┌──

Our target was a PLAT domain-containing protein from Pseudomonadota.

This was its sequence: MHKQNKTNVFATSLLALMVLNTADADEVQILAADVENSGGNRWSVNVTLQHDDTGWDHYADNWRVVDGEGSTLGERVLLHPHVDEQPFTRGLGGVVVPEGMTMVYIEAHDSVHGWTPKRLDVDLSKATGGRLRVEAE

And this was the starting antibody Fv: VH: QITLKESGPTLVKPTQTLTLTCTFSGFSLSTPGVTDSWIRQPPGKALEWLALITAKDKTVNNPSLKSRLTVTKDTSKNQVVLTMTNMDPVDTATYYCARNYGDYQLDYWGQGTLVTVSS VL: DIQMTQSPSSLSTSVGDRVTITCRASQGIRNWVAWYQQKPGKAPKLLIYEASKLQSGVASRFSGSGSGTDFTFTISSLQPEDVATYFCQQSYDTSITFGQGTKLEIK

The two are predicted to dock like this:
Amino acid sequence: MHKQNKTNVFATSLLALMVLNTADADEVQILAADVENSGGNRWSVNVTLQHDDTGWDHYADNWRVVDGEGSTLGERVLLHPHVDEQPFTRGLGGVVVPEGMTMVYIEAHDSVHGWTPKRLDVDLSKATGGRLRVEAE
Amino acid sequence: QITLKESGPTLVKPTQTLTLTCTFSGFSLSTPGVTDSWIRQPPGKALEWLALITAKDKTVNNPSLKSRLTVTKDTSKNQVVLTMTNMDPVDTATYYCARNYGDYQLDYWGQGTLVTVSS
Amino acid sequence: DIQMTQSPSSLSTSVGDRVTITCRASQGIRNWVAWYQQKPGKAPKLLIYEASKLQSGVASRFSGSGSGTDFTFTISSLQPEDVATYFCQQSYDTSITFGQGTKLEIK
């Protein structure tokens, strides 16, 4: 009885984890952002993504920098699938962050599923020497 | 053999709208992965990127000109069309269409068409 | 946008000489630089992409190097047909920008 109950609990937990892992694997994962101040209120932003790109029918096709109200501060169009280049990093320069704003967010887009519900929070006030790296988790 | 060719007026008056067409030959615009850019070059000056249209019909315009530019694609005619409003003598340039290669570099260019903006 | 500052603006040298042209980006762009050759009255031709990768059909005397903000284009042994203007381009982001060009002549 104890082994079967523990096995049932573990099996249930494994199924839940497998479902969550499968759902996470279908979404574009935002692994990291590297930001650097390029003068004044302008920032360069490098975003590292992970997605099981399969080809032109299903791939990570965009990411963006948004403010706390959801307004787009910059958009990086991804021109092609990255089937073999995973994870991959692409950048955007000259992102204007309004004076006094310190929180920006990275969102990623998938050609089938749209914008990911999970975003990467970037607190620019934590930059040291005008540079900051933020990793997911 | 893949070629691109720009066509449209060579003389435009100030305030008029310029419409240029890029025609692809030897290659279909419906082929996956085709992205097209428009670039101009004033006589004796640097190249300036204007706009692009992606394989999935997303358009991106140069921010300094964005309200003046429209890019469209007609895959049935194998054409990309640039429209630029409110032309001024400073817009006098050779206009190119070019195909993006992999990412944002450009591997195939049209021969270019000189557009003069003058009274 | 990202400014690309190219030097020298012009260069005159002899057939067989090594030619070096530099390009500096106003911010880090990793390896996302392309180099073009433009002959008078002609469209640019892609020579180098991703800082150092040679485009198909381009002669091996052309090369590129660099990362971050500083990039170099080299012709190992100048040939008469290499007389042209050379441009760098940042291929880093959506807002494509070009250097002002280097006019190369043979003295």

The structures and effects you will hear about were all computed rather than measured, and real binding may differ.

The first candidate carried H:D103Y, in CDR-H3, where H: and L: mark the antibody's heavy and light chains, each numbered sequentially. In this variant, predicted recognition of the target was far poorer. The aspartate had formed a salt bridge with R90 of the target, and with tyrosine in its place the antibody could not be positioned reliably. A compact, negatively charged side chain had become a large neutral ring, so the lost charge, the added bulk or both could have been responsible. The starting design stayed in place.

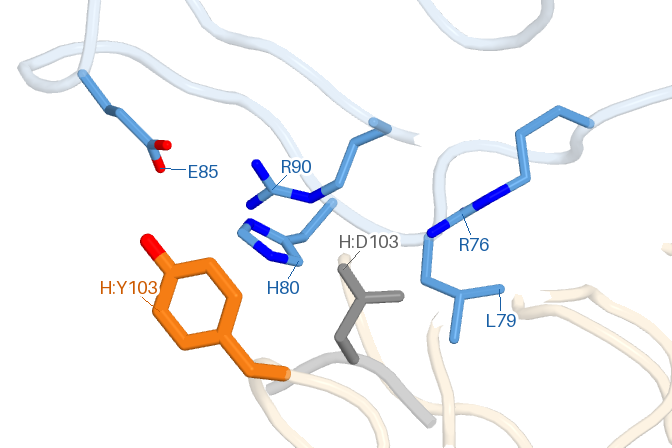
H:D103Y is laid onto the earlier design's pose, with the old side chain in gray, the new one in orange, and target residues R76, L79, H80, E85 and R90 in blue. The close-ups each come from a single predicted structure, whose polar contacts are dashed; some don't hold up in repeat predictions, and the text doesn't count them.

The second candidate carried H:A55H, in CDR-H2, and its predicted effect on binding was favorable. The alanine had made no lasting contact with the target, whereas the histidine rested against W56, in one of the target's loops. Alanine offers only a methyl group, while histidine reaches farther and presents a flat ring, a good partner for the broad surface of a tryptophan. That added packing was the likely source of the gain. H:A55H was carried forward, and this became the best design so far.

└──

PROBLEM: The range runs from the line above containing "And this was" to the line containing "The two are", inclusive. Restate those lines word for word and no others.

RESULT OF THE TASK:
And this was the starting antibody Fv: VH: QITLKESGPTLVKPTQTLTLTCTFSGFSLSTPGVTDSWIRQPPGKALEWLALITAKDKTVNNPSLKSRLTVTKDTSKNQVVLTMTNMDPVDTATYYCARNYGDYQLDYWGQGTLVTVSS VL: DIQMTQSPSSLSTSVGDRVTITCRASQGIRNWVAWYQQKPGKAPKLLIYEASKLQSGVASRFSGSGSGTDFTFTISSLQPEDVATYFCQQSYDTSITFGQGTKLEIK

The two are predicted to dock like this:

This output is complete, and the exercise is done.